T-Mobile Inc. announced the G1 today, and it will ship the phone, which runs Google Inc.'s Android operating system, on Oct. 22 for $179 with a two-year contract.
Also today, Amazon said that it had partnered with the mobile carrier and will provide a G1-customized version of its online music store on the smart phone.
Amazon's MP3 store competes with iTunes, Apple's iconic music mart, but it sells only DRM-free tunes, or tracks that are not locked by digital rights management antipiracy software. Meanwhile, most of the tracks sold by Apple feature DRM protection. Amazon also undercuts Apple's pricing, selling the store's 100 best-selling songs for 89 cents each. All tracks on iTunes cost 99 cents each.
"Apple should certainly be worried," said Aram Sinnreich, a media analyst at Radar Research. "It's relied on the walled-garden approach with iTunes," he added, talking about Apple's locking the popular iPod to iTunes. "That's OK, as long as no one knows their butt from their elbow."
Calling the T-Mobile-Amazon partnership "a winning combination," Sinnreich pointed out two reasons why he's impressed with Amazon's music store. "It's gotten some real market share, and it's really been an important force in moving the industry away from DRM," he said.
G1 users will be able to search and browse Amazon's 6-million-track catalog over T-Mobile's mobile data network, as well as listen to track samples and purchase MP3s. To download tunes, however, the G1 must be within range of a Wi-Fi signal.
Apple's iPhone -- the device to which the G1 is most often compared -- also allows music downloading only when it has a wireless signal.
Sinnreich didn't see the inability of the G1 to download tracks over the mobile network as a problem. "Over-the-air download can't be a very viable business model," he said. "There's just not enough upside to warrant the bandwidth expense." Instead, he's looking for the next step in portable music.
"What has to happen is that the product model has to evolve to the next phase, and that's subscriptions," Sinnreich said.
Nokia Corp., for instance, offers a service dubbed "Comes With Music" that offers free unlimited music downloads with some phones.

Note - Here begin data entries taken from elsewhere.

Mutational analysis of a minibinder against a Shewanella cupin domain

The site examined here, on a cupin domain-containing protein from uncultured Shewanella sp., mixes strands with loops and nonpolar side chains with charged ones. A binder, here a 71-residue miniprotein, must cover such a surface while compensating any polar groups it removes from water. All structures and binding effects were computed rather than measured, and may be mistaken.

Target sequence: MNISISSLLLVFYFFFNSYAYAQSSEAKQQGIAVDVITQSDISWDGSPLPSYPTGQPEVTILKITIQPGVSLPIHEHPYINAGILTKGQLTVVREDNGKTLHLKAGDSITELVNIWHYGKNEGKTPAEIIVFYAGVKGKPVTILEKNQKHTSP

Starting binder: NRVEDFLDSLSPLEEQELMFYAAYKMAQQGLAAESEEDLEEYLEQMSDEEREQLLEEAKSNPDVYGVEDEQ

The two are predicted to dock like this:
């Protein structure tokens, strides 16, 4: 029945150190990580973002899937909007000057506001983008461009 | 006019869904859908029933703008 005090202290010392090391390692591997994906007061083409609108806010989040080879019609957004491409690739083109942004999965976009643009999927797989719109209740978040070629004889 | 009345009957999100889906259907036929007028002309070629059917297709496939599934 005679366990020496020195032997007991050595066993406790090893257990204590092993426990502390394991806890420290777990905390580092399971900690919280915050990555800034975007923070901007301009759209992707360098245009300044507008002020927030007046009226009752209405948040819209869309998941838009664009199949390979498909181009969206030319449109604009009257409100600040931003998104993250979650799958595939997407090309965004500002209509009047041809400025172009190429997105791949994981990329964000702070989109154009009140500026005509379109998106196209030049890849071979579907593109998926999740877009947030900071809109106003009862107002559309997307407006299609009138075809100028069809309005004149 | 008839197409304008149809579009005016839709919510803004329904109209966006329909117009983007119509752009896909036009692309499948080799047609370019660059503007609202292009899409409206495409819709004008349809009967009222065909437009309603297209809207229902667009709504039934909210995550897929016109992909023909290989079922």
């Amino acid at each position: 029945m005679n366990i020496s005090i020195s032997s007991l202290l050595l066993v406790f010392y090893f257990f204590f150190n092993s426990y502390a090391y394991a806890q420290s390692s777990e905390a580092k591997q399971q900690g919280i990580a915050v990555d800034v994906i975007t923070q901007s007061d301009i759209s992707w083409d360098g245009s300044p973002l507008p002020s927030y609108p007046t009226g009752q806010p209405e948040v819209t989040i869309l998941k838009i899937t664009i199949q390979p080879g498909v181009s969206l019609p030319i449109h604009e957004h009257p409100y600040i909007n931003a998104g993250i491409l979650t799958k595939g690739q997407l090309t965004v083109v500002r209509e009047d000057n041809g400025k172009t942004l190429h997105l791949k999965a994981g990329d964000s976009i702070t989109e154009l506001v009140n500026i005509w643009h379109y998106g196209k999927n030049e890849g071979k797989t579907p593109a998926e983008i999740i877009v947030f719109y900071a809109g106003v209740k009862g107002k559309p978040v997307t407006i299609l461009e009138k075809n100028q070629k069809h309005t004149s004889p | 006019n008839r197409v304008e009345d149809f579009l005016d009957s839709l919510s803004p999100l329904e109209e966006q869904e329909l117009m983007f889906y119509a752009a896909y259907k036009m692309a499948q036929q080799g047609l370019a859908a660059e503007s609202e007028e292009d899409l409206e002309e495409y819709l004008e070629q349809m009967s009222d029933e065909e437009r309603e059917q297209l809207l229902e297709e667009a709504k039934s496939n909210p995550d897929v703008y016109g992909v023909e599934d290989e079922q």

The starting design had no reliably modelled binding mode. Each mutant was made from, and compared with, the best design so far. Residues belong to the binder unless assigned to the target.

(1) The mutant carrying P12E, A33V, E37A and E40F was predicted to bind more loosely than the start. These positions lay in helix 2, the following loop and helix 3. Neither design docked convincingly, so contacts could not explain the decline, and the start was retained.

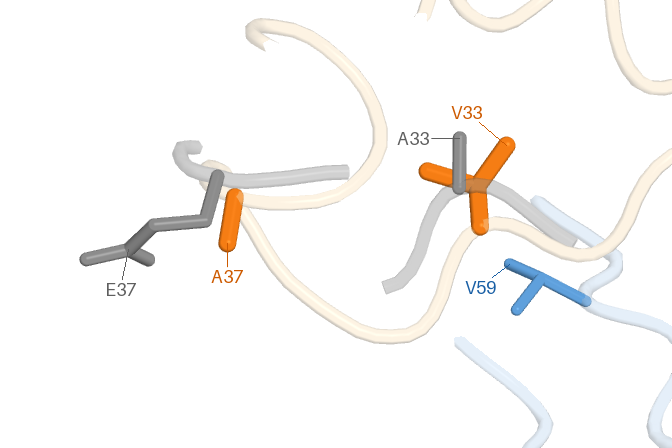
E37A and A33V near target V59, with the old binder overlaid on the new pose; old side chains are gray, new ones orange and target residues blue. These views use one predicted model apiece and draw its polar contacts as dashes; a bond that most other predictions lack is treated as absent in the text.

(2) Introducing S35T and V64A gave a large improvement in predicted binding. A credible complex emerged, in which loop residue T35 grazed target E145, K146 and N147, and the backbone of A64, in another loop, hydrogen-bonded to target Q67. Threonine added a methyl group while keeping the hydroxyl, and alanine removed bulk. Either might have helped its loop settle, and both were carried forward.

The concept has also been tied to Apple in off-and-on rumors, including ones that circulated earlier this year.
Although Sinnreich remains pessimistic that Apple will take the subscription step, he's more upbeat when the topic turns to Android-based phones, primarily because the platform is open source.
"A move like this is more likely to happen on open source," argued Sinnreich, "because there's a larger community willing to take, and share, greater risks. Apple is all about making everything perfect, but that doesn't always translate into innovation."